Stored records
<<<<

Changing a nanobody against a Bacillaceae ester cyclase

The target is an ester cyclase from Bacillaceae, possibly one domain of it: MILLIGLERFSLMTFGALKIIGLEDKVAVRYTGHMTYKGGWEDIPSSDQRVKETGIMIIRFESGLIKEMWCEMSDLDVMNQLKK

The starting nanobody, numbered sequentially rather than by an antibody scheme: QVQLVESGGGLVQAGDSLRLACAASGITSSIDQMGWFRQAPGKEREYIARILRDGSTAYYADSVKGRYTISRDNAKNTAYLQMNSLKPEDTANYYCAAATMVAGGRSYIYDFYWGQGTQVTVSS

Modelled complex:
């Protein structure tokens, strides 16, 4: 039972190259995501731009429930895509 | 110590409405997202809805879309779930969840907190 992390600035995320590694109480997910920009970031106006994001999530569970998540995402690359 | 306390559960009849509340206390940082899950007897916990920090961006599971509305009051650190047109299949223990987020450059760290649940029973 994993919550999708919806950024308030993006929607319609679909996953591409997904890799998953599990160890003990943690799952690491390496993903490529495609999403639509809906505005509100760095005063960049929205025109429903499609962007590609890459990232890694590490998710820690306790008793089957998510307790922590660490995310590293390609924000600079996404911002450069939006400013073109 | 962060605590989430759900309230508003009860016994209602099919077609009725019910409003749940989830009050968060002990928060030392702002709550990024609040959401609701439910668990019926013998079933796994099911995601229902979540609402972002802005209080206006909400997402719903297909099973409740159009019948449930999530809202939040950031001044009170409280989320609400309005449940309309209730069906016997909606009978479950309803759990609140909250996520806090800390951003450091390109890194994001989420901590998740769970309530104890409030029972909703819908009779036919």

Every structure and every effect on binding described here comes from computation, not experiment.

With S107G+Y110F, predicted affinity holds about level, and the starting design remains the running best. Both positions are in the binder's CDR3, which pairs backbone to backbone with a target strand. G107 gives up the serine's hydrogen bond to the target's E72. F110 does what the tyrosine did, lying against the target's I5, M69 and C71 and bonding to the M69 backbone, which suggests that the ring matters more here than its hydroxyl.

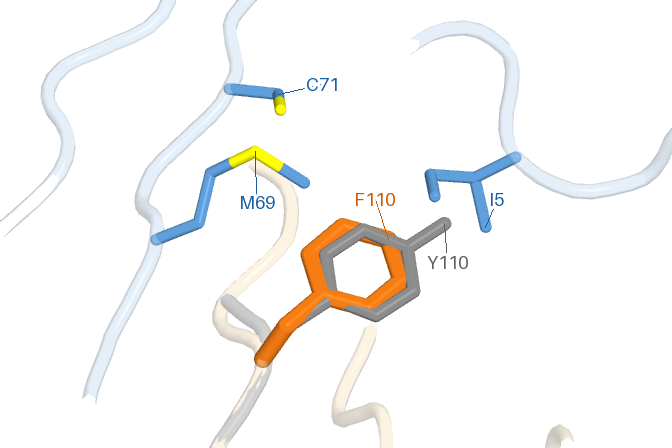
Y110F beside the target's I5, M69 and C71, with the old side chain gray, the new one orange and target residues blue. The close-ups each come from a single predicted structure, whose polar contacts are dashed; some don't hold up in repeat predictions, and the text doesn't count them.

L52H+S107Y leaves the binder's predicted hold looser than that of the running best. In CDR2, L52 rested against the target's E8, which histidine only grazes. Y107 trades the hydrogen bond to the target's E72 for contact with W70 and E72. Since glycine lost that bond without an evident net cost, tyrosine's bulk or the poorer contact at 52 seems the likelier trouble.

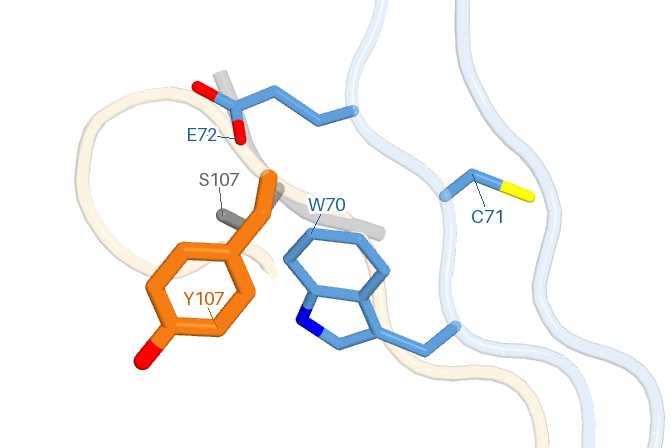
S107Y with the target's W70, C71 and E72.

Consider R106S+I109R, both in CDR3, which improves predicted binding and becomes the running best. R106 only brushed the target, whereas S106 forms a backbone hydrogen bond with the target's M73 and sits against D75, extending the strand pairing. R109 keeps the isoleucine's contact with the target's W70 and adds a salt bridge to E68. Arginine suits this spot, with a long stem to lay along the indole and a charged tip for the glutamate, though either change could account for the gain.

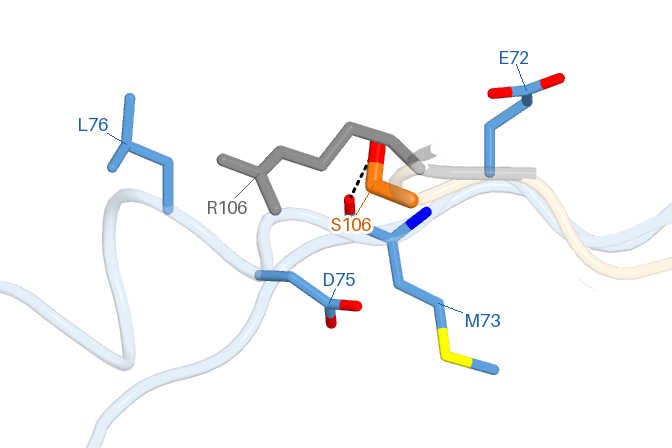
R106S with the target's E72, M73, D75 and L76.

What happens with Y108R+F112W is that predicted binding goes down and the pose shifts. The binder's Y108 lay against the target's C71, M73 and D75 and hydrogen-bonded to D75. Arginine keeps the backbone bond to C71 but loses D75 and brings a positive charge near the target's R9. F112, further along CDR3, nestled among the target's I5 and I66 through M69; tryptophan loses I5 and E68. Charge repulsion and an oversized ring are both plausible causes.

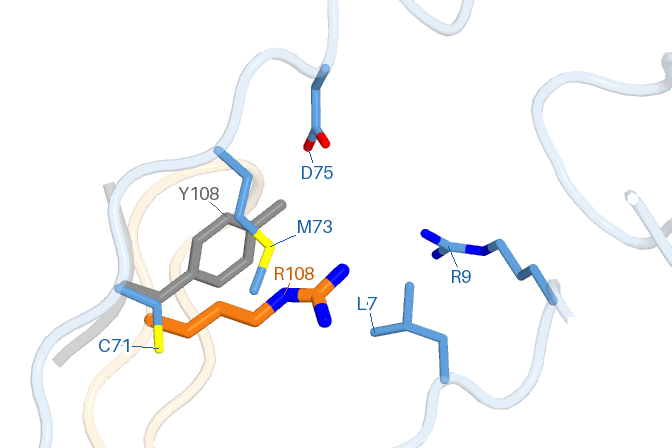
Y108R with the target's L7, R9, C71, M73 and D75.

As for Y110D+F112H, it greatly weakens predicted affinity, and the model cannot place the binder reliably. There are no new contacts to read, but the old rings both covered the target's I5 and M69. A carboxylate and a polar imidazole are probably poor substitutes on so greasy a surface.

>>>>

Nothing outside the stretch above, from the line with "S107Y with the target's W70, C71 and E72." through the line with "R106S with the", is set down. Transcribe that stretch exactly, ends included, but not its pictures.

§ **Response to the task**
S107Y with the target's W70, C71 and E72.

Consider R106S+I109R, both in CDR3, which improves predicted binding and becomes the running best. R106 only brushed the target, whereas S106 forms a backbone hydrogen bond with the target's M73 and sits against D75, extending the strand pairing. R109 keeps the isoleucine's contact with the target's W70 and adds a salt bridge to E68. Arginine suits this spot, with a long stem to lay along the indole and a charged tip for the glutamate, though either change could account for the gain.

R106S with the target's E72, M73, D75 and L76.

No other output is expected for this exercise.